The Senate Racing, Gaming, and Wagering Committee is scheduled March 4 to question Mark Gearan, the president of Hobart and William Smith Colleges, before sending his nomination to head the agency later that day to the full Senate floor for confirmation.
Gearan, a White House advisor to former President Bill Clinton who also ran the Peace Corps, has little in the way of background when it comes to regulating the state's sprawling gambling industry.
Confirmation of Gearan, which is expected, will permit an important clock to start ticking for Cuomo that will lead to the selection later this year of up to four new commercial casino licenses in the state.

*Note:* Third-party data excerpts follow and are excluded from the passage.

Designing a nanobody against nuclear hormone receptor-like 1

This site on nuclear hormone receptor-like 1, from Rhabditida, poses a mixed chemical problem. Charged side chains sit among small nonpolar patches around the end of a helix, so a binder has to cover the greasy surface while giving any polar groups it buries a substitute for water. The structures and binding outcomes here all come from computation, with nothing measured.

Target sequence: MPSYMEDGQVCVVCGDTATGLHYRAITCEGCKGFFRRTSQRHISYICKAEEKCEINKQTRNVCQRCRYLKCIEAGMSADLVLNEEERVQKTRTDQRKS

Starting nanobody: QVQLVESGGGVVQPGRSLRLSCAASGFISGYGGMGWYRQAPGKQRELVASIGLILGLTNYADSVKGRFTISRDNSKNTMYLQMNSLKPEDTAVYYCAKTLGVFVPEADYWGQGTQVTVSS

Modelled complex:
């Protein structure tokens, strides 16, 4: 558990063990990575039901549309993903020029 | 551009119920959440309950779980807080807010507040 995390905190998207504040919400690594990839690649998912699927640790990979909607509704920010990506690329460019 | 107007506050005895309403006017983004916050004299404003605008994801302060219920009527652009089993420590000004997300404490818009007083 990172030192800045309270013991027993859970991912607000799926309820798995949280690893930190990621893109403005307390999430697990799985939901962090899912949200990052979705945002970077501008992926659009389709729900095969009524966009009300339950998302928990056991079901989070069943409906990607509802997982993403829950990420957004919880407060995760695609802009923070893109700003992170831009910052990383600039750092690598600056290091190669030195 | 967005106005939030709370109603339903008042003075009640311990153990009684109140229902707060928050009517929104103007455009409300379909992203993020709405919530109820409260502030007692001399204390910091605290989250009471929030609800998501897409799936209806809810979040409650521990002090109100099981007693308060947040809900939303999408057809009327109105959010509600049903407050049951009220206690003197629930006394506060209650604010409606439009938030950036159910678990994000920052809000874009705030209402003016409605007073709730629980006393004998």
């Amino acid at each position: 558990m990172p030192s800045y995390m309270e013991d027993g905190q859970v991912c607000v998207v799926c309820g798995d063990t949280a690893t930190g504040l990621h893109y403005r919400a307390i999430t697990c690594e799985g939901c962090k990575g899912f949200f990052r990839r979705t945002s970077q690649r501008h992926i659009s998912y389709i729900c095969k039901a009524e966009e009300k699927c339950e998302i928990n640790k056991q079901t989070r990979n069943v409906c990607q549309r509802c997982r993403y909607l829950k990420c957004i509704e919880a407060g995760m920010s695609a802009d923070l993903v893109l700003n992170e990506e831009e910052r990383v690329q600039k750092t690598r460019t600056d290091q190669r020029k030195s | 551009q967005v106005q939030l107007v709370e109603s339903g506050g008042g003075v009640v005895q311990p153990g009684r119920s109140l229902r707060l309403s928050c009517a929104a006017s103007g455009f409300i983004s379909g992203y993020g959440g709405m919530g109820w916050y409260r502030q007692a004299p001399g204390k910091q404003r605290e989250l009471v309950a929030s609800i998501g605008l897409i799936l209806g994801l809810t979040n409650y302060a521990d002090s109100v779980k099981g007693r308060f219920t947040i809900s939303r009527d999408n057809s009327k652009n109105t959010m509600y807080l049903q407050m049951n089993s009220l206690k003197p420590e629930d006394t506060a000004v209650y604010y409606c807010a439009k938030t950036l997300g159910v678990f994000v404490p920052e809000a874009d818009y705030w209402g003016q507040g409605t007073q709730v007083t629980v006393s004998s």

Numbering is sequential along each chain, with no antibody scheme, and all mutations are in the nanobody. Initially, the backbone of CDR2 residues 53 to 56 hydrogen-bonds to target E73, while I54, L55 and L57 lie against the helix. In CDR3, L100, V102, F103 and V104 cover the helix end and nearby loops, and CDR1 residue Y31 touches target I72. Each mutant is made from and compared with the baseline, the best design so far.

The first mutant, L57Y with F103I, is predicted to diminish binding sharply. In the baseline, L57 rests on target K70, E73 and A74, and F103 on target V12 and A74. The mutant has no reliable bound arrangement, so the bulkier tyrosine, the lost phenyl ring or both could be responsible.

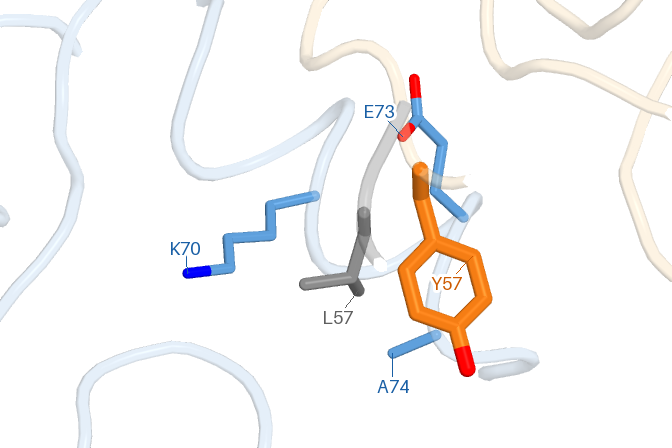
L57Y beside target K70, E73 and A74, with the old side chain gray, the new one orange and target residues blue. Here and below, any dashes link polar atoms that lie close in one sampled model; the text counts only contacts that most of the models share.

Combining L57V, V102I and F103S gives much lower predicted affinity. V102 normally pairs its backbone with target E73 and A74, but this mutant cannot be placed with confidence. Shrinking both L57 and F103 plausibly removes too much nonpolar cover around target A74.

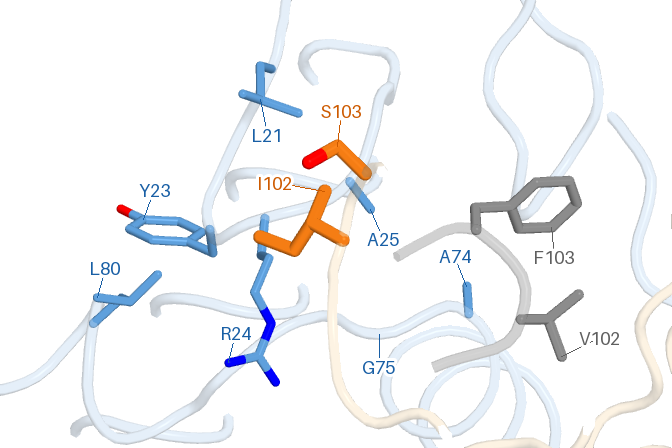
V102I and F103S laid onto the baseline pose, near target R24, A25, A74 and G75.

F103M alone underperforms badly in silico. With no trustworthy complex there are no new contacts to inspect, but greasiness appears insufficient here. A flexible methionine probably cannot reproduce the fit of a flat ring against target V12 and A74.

Once confirmed, Gearan, as soon as next week, is expected to call a Gaming Commission board meeting at which the members will approve three individuals the Cuomo administration recently recommended to serve on a panel to tap locations and developers for the casino projects.
That casino siting panel, whose work will be non-binding on the full Gaming Commission, is supposed to have five members. The gaming commission recently recommended the first three members—former state budget director Paul Francis, former New York City Comptroller Bill Thompson, and Hofstra University President Stuart Rabinowitz—that the commission, with Gearan then in charge, is expected to formally approve next week.

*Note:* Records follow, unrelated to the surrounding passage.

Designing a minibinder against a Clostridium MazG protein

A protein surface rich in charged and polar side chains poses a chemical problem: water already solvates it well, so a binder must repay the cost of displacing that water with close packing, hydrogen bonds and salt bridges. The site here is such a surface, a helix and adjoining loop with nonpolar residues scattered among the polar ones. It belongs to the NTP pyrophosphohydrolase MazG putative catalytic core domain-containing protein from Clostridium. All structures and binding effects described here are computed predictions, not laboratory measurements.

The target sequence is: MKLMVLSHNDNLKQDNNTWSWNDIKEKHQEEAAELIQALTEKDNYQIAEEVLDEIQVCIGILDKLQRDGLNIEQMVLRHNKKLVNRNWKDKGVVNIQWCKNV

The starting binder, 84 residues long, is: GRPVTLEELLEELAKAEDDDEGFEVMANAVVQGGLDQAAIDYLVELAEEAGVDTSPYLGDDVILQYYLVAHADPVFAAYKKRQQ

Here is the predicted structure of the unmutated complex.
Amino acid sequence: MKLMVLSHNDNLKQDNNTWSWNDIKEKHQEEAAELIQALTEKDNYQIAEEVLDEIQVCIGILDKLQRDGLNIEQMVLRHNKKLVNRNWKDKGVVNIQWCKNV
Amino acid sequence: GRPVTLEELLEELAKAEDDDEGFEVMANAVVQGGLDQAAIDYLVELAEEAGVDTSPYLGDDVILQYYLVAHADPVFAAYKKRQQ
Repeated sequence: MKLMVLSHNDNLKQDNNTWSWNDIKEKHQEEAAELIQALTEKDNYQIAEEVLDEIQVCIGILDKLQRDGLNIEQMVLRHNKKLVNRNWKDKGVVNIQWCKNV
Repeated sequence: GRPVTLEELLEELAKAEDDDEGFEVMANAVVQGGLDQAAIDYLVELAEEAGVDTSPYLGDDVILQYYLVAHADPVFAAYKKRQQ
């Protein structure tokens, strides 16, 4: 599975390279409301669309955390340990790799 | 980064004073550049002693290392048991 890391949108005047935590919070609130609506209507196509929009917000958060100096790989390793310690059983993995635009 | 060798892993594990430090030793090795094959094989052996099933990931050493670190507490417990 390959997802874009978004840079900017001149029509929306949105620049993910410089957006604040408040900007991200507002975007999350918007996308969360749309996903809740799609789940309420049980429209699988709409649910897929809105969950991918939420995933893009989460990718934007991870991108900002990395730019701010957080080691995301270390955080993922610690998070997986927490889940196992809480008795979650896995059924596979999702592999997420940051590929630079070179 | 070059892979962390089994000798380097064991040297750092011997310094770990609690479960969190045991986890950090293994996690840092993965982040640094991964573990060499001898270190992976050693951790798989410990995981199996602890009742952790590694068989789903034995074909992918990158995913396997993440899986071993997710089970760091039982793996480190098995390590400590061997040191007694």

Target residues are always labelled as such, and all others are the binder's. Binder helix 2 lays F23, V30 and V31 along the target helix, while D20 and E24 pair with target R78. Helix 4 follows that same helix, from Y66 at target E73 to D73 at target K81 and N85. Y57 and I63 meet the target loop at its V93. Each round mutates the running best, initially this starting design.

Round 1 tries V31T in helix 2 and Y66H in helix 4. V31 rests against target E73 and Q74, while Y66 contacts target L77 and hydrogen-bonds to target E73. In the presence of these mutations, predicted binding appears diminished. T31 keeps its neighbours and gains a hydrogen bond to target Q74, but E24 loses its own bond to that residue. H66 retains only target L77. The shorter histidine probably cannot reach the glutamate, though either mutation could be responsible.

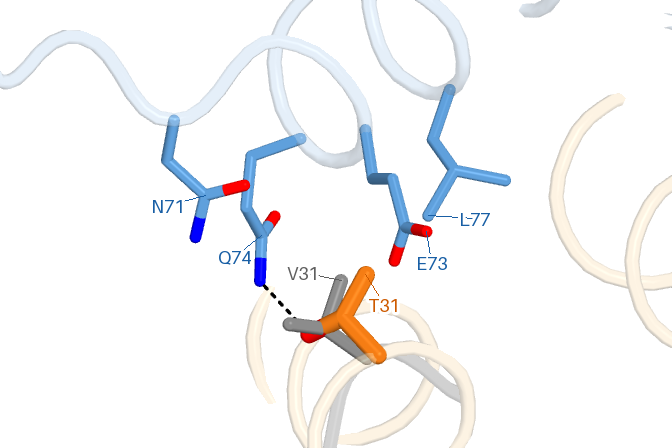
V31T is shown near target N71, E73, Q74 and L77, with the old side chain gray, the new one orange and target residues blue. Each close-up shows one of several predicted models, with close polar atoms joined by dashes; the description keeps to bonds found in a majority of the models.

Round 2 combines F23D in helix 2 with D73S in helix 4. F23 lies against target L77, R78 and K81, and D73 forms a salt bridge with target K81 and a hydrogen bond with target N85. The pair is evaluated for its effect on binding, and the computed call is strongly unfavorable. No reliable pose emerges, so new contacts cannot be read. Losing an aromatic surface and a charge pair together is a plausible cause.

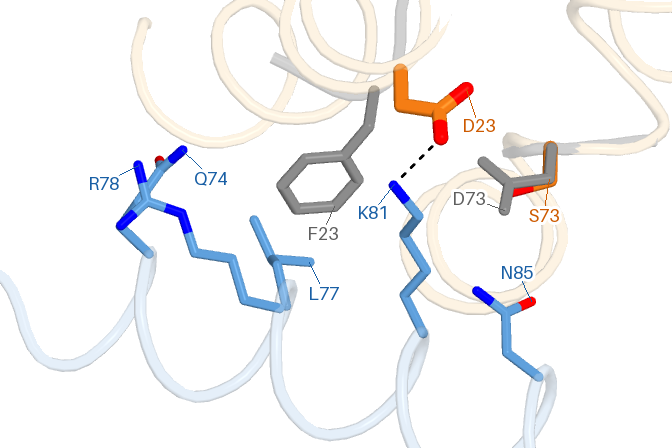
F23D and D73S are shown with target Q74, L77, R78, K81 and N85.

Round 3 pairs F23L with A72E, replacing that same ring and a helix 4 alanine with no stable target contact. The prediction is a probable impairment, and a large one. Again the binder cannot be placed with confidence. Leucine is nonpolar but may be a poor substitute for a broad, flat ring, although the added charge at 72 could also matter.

The approval by the agency of the three siting board members is enough to kick in a provision in law that states the casino siting process can formally begin once a majority of the panel's members are approved.
The panel then has 90 days to issue a request for application for developers interested in one of the casino projects. But Cuomo has already indicated he expects the bidding document to be sent out by the end of March with winners being selected later this summer and construction underway at some sites by the fall.

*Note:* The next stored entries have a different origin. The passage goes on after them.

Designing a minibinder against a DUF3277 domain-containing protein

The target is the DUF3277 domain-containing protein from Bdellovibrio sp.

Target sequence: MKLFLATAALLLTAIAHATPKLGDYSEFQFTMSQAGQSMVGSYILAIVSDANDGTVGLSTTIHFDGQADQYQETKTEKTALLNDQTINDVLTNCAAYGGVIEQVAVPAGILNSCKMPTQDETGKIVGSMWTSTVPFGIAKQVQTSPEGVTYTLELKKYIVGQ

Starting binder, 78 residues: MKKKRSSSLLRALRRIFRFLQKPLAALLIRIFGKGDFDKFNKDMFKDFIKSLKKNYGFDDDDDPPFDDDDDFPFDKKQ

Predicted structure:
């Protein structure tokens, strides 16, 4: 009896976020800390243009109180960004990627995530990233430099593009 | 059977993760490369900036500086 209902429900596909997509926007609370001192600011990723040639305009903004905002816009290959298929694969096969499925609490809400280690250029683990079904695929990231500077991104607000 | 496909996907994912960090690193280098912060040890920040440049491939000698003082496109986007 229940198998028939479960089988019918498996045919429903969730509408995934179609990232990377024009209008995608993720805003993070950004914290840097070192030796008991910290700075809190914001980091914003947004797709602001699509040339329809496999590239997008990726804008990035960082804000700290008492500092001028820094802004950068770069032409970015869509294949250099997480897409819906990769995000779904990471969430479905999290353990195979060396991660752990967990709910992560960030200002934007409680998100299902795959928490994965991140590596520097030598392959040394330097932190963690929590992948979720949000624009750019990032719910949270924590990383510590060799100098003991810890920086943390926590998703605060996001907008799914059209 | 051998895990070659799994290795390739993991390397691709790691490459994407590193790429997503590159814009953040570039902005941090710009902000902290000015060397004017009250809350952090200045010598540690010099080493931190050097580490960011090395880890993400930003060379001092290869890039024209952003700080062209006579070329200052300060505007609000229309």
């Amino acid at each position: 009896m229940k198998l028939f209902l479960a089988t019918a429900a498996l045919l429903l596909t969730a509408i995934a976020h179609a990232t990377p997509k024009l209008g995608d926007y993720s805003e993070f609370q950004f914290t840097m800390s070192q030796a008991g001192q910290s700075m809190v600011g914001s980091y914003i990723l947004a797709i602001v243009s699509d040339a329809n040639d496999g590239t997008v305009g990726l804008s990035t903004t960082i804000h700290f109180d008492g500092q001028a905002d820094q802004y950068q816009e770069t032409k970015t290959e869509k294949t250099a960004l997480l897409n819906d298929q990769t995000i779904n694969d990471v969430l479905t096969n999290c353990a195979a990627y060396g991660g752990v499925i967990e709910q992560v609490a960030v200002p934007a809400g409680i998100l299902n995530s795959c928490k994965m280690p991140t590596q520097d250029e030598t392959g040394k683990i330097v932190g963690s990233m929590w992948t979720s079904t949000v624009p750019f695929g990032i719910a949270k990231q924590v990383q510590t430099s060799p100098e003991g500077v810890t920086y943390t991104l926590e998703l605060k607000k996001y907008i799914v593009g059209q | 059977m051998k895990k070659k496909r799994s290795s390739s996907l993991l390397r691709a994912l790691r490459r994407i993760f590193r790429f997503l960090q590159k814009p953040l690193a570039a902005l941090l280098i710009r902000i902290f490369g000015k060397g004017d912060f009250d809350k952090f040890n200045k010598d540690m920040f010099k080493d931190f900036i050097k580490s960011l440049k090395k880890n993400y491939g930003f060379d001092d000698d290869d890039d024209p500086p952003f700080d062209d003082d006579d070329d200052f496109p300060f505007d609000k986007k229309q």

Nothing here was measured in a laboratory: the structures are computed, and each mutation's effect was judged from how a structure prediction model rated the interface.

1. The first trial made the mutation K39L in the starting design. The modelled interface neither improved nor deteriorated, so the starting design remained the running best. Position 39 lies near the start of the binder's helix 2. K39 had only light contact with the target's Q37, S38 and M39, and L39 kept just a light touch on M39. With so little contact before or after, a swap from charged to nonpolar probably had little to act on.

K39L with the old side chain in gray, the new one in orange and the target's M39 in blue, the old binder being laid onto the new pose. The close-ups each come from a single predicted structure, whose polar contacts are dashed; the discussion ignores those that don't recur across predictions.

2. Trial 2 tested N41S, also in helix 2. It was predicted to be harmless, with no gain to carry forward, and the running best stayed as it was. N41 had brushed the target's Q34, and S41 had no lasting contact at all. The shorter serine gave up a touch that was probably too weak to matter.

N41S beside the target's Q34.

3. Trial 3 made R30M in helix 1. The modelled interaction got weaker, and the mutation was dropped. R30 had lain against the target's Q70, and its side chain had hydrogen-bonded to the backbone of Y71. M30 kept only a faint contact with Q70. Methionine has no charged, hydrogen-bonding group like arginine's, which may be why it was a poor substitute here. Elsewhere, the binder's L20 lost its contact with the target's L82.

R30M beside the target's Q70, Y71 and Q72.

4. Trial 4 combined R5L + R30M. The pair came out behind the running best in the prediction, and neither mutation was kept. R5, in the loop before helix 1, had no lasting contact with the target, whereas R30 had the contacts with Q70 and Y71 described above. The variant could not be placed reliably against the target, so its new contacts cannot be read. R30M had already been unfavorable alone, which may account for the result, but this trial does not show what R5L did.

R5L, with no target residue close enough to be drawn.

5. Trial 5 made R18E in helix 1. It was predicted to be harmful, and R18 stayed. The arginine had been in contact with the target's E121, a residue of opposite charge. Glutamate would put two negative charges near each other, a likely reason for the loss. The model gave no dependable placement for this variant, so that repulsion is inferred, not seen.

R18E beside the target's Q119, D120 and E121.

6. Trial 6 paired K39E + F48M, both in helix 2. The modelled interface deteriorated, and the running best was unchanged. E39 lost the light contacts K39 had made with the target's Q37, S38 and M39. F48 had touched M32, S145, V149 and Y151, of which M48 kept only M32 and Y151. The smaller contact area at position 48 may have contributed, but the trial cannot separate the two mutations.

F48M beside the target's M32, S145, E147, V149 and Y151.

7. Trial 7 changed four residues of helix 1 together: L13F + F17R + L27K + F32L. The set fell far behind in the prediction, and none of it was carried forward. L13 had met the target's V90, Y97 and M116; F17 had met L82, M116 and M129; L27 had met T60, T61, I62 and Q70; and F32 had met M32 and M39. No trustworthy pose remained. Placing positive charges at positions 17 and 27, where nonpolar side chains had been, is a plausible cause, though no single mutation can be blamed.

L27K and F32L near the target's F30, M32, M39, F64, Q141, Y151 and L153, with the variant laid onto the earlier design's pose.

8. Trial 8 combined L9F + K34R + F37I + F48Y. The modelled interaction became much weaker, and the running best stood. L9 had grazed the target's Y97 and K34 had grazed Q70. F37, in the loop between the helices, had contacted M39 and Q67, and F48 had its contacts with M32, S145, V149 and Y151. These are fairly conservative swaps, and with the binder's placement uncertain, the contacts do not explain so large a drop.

Voters statewide last November approved a referendum amending the state constitution to permit up to seven commercial casinos. Unlike track-based VLT casinos, the new facilities can have real slots and table games, and Cuomo wants them to be "destination'' resorts with hotels and other amenities.
The first round of casino developments can occur in three areas of the state: Albany/Saratoga Springs region, the southern tier near Binghamton going north toward a small area east of Rochester, and the Catskills/Mid-Hudson Valley area.